Share your dilemmas and get honest opinions from other Mumsnetters.

AiBU to defend History teachers

109 replies

Wbeezer · 03/06/2020 14:47

My social media feed is full of posts announcing surveys and petitions asking for improvement to UK history teaching in schools to include more info on slavery, racism, colonialism etc. Undoubtedly a good idea. The posts in reply are making me feel sorry for teachers because :

  1. There is no such thing as a UK curriculum or exam syllabus, never has been.

2.I'm only familiar with my local history syllabus and it already has many topic areas that cover problematic British history, at least at high school level. Many of the improvements people are demanding have already happened.

3.you cant base opinions on experiences that are decades out of date. Yes learning lists of kings and Queens was boring and irrelevant but is scarcely taught now!. My DS is a current History student, he had to teach himself about King's and Queens by Reading Horrible Histories books to fill in some blanks before he went to uni as his overview of history timelines was a bit lacking. This was because he spent so much time studying interesting social and political history and learning how to analyse historical context etc.

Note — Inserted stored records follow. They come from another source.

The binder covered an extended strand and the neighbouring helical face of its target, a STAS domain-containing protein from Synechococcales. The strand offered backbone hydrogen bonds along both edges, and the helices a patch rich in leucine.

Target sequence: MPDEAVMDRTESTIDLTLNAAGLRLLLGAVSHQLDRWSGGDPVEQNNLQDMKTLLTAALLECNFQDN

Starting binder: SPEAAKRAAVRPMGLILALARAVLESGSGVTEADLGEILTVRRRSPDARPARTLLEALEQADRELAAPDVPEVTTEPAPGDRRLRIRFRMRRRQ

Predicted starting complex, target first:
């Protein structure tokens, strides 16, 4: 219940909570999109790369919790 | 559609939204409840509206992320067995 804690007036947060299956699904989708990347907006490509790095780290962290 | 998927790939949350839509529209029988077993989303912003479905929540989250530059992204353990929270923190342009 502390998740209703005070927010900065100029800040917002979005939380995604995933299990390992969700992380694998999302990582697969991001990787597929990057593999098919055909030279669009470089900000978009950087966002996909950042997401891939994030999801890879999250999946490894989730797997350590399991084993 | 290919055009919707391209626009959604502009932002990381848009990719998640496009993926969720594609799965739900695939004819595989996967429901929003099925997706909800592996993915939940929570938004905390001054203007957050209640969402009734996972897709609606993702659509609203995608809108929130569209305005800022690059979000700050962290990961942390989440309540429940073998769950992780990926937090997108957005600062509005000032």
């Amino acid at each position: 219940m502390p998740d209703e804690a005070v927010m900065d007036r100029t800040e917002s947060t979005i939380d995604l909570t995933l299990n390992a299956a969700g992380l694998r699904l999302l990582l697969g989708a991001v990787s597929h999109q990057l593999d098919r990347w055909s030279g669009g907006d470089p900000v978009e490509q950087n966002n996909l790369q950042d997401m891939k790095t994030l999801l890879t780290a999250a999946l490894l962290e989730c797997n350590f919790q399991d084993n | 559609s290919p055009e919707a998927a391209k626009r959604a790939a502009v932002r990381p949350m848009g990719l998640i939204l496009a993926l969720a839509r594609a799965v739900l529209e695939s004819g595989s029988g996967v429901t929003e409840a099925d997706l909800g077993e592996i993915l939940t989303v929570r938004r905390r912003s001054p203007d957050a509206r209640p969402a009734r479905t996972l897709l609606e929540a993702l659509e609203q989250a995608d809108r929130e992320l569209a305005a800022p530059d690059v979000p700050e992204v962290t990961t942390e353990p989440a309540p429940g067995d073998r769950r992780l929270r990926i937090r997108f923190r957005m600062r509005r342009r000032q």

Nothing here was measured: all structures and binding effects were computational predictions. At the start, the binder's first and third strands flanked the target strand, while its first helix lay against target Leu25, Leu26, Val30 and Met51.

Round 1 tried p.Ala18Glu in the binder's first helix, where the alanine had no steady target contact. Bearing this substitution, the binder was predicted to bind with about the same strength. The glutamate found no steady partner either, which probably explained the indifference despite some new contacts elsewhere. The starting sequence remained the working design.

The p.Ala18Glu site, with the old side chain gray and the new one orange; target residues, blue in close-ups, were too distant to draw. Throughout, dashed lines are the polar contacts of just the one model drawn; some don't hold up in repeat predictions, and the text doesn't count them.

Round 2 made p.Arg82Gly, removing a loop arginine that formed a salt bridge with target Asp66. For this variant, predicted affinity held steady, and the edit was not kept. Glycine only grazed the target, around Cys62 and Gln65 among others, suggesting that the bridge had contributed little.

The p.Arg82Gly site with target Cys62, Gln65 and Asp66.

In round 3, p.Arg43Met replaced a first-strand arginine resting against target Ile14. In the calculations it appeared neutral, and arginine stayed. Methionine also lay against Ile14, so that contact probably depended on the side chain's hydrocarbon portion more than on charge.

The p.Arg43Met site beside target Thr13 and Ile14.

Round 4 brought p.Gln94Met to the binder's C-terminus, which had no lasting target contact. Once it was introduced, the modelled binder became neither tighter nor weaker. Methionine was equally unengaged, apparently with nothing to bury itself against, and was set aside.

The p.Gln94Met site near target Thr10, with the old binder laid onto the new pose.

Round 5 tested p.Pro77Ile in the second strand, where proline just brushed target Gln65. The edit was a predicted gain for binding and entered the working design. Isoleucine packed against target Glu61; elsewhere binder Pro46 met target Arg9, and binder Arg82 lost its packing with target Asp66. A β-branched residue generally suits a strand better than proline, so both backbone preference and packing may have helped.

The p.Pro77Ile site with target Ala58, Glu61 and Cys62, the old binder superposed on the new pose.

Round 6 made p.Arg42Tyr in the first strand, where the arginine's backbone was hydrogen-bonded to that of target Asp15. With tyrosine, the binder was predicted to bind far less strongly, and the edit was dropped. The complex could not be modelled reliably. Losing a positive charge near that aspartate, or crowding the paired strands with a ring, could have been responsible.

4.i learnt about slavery and racism from the TV, in the 1970s, education doesn't just happen in schools. I'd argue that quality film and TV is more likely to reach people of all ages, more quickly.

OP posts:
emilybrontescorsett · 04/06/2020 10:14

History was one of my favourite subjects at school. When I went to university part of my degree was taught by a history professor, he stayed his political stance from the offset and told us that the way he taught history would be shaded by his political viewpoint. I'll always remember that.
Also history is written by the victor.
There are 2 sides to every story. This needs to be considered with every historical event.
My grandma lived through ww2 and spoke about the war from her own, real perspective. I've always found this far more beneficial than reading a book about it. Her account was true and told from her own reality. She spoke about the real Winston Churchill and how he told the army to shoot members of her family who dared to go on strike. My great uncle recounted merely watching a fracas between the police and striking miners and recalled how a mounted police officer struck him across the head causing his head to be cut open, then told him to mind his own business and go home. My mum told me that the local hospital, name after a local land owner, was in fact paid for entirely by miners and not the landowner as other historians would have you believe.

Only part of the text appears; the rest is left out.